MATERIAL SHOWN
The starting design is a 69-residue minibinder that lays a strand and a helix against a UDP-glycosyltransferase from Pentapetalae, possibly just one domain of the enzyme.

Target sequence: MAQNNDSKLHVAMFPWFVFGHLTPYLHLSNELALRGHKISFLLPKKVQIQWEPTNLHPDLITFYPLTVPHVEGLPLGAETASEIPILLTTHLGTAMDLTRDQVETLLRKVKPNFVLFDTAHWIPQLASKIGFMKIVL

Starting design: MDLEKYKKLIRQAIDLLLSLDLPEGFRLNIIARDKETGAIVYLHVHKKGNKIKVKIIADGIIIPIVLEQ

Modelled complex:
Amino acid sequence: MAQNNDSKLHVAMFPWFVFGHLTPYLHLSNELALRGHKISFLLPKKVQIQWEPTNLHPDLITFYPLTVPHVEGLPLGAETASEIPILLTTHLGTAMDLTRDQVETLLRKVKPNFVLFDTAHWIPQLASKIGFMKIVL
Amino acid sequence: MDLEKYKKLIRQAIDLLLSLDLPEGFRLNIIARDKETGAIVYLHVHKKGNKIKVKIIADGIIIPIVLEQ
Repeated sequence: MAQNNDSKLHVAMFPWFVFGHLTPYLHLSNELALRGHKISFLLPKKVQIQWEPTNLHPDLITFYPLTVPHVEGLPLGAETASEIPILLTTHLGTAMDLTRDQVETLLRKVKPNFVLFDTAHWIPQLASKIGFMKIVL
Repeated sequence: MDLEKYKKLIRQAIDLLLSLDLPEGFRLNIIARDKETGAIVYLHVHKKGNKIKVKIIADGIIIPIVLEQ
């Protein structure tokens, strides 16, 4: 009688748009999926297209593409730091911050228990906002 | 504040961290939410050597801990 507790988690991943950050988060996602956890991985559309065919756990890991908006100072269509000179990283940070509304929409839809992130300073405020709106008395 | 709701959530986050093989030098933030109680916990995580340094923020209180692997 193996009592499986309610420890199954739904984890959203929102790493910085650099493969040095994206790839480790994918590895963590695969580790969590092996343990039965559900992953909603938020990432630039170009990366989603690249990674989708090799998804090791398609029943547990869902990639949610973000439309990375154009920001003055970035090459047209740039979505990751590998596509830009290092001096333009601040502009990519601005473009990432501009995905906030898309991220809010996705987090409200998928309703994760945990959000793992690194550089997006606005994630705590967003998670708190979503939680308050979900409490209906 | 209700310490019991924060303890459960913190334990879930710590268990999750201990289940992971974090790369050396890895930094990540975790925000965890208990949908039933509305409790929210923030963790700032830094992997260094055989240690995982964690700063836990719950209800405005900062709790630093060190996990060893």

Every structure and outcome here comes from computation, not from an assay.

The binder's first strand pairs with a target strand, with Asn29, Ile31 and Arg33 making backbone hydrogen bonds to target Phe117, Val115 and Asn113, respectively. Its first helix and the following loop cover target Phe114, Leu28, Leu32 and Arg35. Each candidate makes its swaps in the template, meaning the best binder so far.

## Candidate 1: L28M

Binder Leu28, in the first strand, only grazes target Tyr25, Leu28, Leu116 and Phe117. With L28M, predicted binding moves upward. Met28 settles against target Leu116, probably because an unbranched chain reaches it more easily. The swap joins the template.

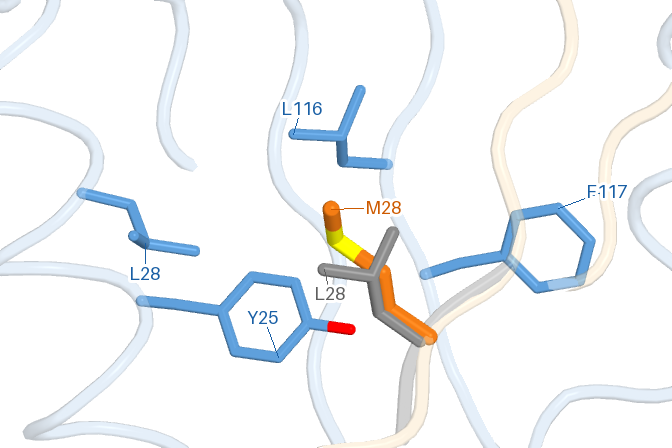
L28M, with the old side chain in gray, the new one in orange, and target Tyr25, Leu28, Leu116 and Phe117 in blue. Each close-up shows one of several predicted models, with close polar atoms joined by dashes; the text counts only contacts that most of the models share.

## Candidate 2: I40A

TASK ITEM
The expected output is every line from the material above where "strand" can be found.

EXERCISE OUTPUT
The starting design is a 69-residue minibinder that lays a strand and a helix against a UDP-glycosyltransferase from Pentapetalae, possibly just one domain of the enzyme.
The binder's first strand pairs with a target strand, with Asn29, Ile31 and Arg33 making backbone hydrogen bonds to target Phe117, Val115 and Asn113, respectively. Its first helix and the following loop cover target Phe114, Leu28, Leu32 and Arg35. Each candidate makes its swaps in the template, meaning the best binder so far.
Binder Leu28, in the first strand, only grazes target Tyr25, Leu28, Leu116 and Phe117. With L28M, predicted binding moves upward. Met28 settles against target Leu116, probably because an unbranched chain reaches it more easily. The swap joins the template.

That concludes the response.